火車咣當咣當的往前,桃夭渴了就抿幾口水,餓了就啃一點點幹糧,盡量避免自己離開座位。一是避免包裹被偷,二是害怕有人販子往水杯裏面下藥。近幾年,在火車上被人販子拐走的姑娘不算少,廉曜千叮咛萬囑咐,一定要提高警惕。

桃夭在上火車之前,給蘇炎撥過一通電話,詢問到白水農莊的具體路線。知道桃夭要來,蘇炎雖然自己被困在農莊裏面,不方便接應桃夭,但是給桃夭安排了一個接頭人。

幾乎是桃夭剛下火車,就有一個一頭寸頭、長相精神的小夥子直奔她而來。

“是桃夭同志嗎?我是白子龍。”

桃夭有些納罕白子龍是怎麽将她認出來的,白子龍撓了撓寸頭,一臉憨厚的笑道:“蘇炎哥跟我說,就找模樣最标致的那個姑娘,我尋思你這麽好看,肯定是蘇炎哥說要等的人沒錯。”

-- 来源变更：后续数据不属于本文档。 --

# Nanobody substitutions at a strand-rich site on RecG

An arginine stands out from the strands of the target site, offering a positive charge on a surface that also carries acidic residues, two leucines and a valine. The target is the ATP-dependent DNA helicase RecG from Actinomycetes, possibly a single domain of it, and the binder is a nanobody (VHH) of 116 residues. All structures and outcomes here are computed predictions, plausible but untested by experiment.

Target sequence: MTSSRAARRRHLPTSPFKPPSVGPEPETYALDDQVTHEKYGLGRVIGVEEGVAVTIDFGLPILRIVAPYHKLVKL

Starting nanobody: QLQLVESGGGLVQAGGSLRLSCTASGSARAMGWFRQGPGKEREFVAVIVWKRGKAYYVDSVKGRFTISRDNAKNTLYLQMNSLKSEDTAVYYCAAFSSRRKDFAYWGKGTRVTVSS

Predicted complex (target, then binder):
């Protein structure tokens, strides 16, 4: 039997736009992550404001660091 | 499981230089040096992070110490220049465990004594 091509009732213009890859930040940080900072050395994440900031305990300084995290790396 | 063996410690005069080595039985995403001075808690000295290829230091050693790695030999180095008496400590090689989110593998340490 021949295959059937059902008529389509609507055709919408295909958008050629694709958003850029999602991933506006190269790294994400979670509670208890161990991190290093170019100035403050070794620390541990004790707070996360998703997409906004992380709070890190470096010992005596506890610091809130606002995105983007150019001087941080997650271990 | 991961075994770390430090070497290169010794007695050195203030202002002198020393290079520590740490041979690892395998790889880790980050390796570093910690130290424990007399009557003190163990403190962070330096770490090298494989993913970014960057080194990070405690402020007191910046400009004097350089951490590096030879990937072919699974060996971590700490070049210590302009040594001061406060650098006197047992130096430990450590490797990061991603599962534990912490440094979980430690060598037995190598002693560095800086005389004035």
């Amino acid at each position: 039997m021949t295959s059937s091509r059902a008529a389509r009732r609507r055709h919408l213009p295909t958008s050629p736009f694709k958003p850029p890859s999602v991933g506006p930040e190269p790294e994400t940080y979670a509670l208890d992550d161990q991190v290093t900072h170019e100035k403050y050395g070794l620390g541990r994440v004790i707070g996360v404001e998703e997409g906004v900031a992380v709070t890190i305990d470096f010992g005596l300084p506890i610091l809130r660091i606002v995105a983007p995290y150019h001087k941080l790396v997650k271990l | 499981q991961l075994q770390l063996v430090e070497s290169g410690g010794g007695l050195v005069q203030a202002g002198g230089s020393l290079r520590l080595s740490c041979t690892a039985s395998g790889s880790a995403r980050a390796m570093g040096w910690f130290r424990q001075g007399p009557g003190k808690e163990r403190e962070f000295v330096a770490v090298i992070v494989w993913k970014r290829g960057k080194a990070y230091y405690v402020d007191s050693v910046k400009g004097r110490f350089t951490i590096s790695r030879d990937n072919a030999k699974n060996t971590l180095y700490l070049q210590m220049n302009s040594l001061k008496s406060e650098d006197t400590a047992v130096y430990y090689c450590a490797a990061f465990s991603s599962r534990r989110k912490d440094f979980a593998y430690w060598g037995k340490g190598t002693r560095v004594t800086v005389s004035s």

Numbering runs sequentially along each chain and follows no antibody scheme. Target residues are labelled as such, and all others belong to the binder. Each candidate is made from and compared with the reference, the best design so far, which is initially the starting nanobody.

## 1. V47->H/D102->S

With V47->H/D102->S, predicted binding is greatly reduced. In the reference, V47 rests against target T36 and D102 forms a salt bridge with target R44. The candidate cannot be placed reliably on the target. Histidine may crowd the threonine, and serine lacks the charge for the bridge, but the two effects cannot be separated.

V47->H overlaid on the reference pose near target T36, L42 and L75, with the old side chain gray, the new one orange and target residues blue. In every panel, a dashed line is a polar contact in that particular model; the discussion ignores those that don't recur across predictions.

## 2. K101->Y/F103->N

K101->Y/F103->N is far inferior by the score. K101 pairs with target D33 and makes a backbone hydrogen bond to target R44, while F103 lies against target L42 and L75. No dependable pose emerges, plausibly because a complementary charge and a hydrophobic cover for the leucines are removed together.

何止是标致,桃夭就像潑墨山水裏面突然彌生的濃姿重彩,與一衆鄉土風格的背景格格不入,就像是從電影畫報裏面走下來的人物。

桃夭同志可真好看。

與白子龍正式接頭後,桃夭緊繃的情緒才慢慢松弛。白子龍自帶着一股少年的淳樸與爽朗,徑直接過桃夭的大包裹,帶着桃夭一路往站外走,一邊滔滔不絕地将桃夭想知道的信息告訴她。

“成業叔修大壩的時候,大壩上面一塊沒放穩的大石頭落下來,正好砸中了他的腰。衛生所也去了,醫生說,這東西沒辦法,只能養着。”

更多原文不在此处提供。